My grandfather had a train in his attic.

It was a toy electric train, of course, and the track was nailed down to the floorboards in a figure 8, with a span of plastic trestles so the tracks went both over and under themselves, as you can see in the picture. I remember climbing the pull-down metal steps to play with the train with my grandfather--"Pa" to me, the same thing my own children call my father--and being captivated not only by the train, but by the other things that lived there: a pink plastic baby crib (whose headboard you can glimpse in this picture, nestled in the floor joists just behind me and to the left), and my uncle Danny's model airplanes (the kind that really fly), and Christmas decorations (except in December, of course), and countless things I know where there but which, try as I might, I just can't quite picture now. There may have been a permanent light fixture attached to the ceiling joists or rafters somewhere, but the light source I remember was a small lamp with a little decorated glass shade that sat on the floor, and which I turned on by rotating a delicate key-like switch.

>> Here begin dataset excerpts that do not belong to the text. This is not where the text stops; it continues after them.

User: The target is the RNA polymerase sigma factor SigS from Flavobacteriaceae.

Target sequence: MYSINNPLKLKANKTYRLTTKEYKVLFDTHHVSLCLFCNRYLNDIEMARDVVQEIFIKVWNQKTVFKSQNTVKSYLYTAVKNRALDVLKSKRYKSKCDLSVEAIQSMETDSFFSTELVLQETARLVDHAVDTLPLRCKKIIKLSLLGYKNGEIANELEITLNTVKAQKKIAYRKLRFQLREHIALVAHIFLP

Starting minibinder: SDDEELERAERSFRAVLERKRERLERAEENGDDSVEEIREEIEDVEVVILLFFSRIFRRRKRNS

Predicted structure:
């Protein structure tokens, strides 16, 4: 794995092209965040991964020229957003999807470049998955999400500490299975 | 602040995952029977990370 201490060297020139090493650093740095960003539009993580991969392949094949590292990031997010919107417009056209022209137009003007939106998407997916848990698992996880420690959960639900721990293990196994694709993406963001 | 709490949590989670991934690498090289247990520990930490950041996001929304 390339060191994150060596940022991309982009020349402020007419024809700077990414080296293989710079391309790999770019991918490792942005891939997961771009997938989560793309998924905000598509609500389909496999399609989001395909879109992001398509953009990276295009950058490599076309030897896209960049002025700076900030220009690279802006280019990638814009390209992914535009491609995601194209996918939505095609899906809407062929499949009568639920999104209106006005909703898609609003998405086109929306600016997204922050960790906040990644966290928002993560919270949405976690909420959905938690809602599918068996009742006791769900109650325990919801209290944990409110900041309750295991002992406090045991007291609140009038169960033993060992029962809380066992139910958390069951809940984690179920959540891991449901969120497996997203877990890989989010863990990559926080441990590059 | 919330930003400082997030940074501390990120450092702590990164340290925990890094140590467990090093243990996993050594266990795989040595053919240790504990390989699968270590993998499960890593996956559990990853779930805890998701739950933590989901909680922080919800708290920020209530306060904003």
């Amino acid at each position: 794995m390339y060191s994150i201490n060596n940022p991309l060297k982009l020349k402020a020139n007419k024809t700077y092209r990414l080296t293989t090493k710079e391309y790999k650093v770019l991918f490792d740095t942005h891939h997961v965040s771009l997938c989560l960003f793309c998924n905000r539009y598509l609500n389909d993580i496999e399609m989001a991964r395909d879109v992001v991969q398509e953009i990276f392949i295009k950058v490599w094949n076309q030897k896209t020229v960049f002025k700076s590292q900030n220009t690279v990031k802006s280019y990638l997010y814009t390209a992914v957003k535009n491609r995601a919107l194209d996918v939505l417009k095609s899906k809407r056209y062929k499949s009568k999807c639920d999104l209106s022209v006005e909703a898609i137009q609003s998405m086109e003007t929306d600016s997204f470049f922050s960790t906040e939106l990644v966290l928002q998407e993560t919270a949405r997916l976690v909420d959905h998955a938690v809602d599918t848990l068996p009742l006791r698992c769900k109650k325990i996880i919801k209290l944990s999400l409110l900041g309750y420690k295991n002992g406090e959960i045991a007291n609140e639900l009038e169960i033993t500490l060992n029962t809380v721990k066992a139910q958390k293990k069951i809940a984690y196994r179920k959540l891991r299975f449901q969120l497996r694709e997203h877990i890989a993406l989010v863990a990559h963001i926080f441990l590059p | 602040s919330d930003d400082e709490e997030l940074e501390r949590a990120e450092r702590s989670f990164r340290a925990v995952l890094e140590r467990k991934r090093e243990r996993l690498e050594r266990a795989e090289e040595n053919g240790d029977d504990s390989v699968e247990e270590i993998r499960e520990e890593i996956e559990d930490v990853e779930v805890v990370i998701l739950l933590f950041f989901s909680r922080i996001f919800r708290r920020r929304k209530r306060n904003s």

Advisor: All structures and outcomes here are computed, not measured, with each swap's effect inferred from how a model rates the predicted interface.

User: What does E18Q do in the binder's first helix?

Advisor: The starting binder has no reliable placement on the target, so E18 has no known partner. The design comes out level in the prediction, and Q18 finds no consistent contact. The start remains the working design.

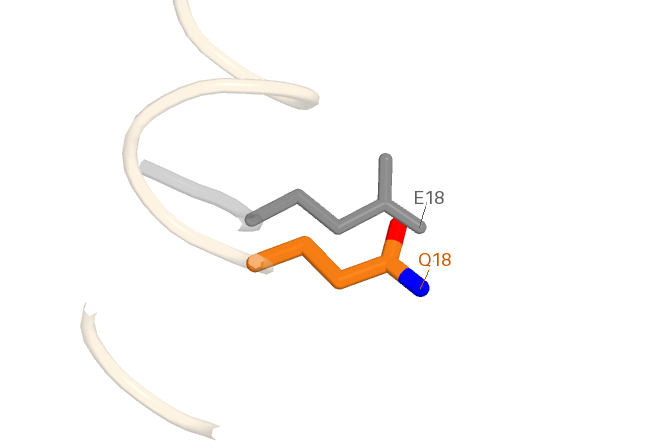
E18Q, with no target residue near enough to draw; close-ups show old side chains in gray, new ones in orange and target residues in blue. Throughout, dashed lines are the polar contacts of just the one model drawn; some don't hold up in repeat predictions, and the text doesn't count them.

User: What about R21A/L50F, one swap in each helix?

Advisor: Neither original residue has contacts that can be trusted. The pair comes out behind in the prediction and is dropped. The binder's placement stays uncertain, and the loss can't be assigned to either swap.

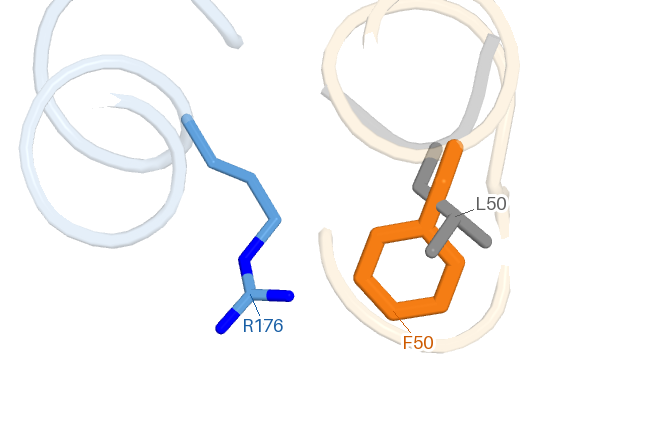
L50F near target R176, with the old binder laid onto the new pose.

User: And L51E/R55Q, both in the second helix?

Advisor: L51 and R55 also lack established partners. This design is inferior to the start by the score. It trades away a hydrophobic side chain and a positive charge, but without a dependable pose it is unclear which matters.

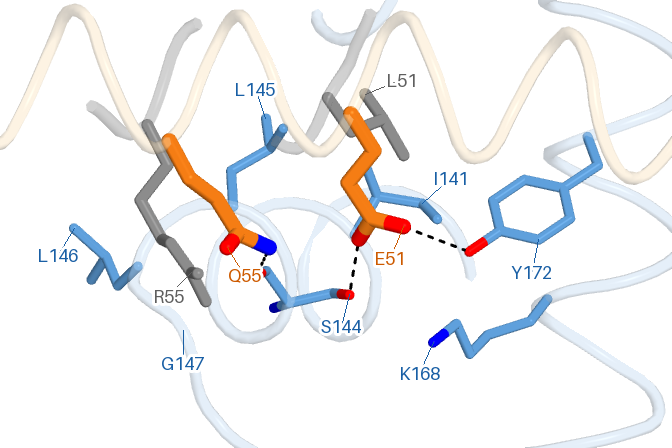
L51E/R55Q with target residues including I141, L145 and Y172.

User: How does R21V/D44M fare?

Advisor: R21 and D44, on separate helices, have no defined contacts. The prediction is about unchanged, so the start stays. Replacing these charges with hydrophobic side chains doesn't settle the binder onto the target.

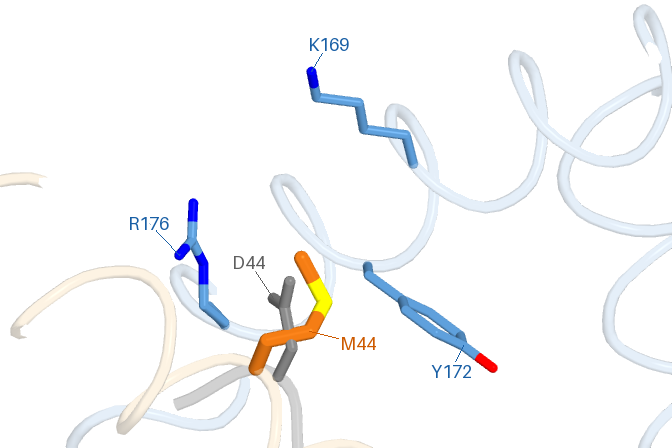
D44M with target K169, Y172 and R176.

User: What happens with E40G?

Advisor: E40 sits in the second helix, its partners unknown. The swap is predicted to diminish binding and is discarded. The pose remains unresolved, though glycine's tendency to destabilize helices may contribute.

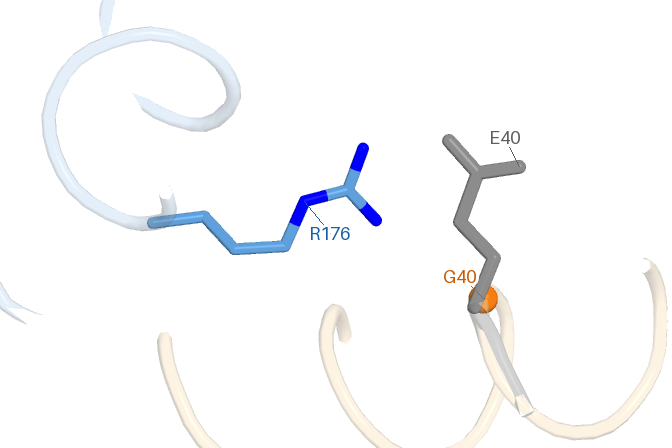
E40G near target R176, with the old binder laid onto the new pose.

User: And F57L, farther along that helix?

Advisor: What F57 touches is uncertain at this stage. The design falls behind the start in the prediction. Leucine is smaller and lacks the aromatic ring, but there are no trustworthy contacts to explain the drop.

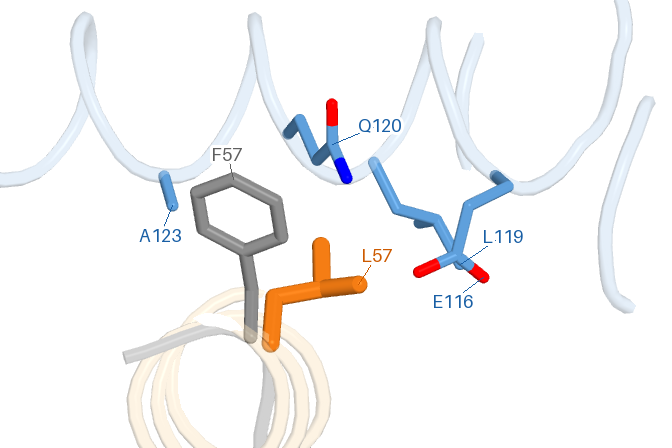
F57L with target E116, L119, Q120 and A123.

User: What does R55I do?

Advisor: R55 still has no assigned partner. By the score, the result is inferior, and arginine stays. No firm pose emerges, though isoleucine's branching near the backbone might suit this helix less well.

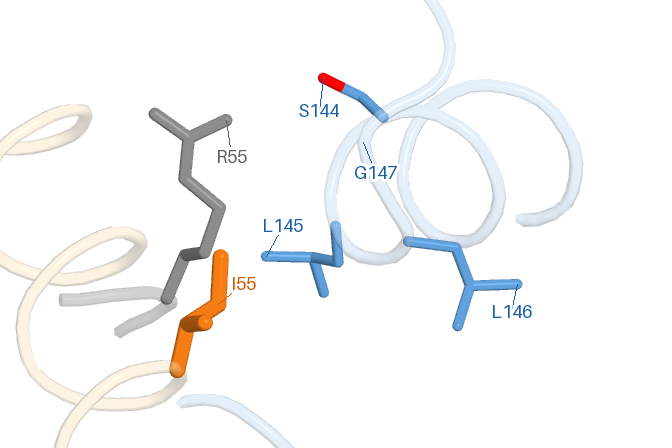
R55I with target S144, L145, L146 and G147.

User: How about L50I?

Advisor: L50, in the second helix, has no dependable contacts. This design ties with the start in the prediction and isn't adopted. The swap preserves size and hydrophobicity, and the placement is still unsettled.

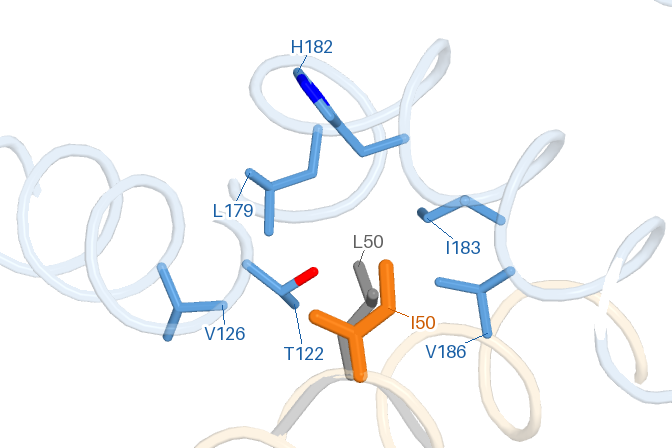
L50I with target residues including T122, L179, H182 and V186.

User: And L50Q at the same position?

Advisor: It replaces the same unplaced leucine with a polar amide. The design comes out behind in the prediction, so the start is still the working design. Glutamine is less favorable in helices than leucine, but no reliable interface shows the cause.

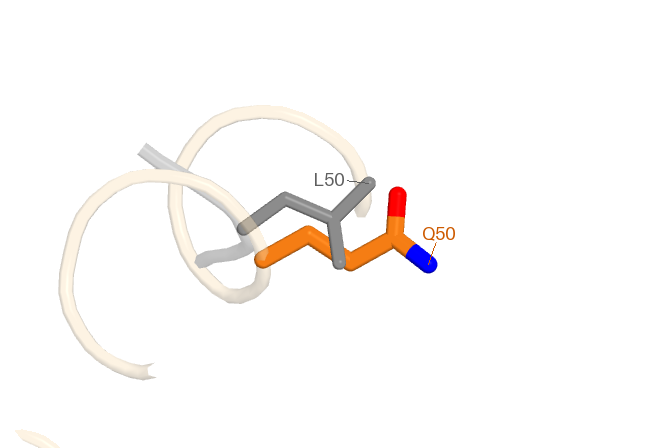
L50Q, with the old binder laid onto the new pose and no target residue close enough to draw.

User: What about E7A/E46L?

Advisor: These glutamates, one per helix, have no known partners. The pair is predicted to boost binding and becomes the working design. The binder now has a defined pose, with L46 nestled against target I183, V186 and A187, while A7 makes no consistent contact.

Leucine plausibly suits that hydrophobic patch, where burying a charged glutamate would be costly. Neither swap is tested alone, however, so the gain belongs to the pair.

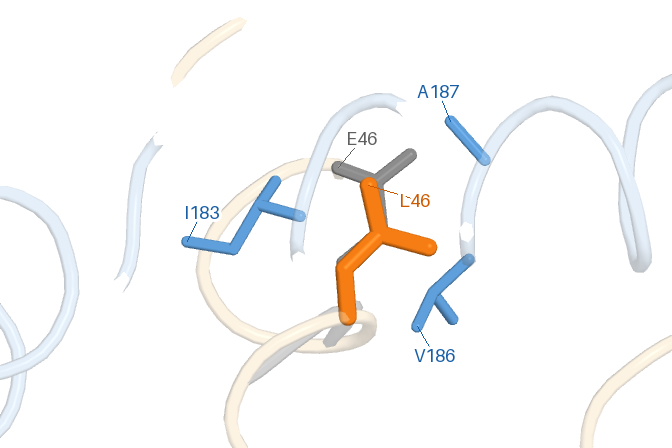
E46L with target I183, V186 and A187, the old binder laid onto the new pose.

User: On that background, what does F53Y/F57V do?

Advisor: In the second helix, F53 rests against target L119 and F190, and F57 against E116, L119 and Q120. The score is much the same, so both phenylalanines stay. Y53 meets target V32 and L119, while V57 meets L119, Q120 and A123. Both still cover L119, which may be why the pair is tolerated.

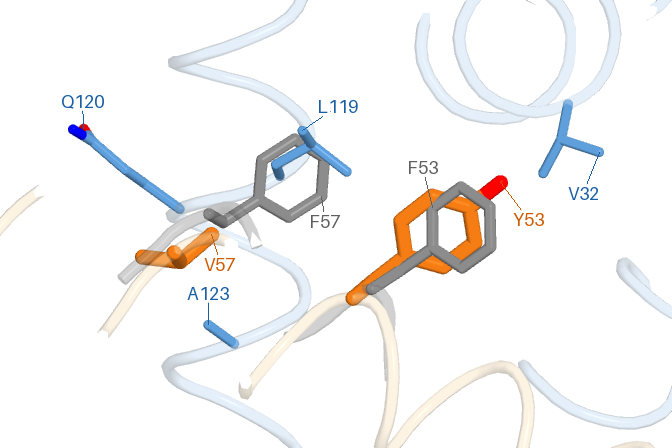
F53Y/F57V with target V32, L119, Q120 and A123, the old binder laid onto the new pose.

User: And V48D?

Pa had a little bottle of magic solution that could be put into the locomotive's smokestack, a couple of drops at a time, to make the engine really smoke! To an eight-year-old boy in 1975, that was pretty impressive.

Though he died when I was only eleven, I have many memories of my grandfather. I remember having a discussion with him up in that attic about the meanings of words--apparently an interest of mine even when I was very young--in which he explained to me that "a few" was just three or four, but "several" could get "way on up there, seventeen or eighteen." Even though I haven't heard his voice in thirty-seven years, I swear I can hear exactly what he sounded like when he told me this.

Attics have fascinated me for as long as I can remember, and this is why.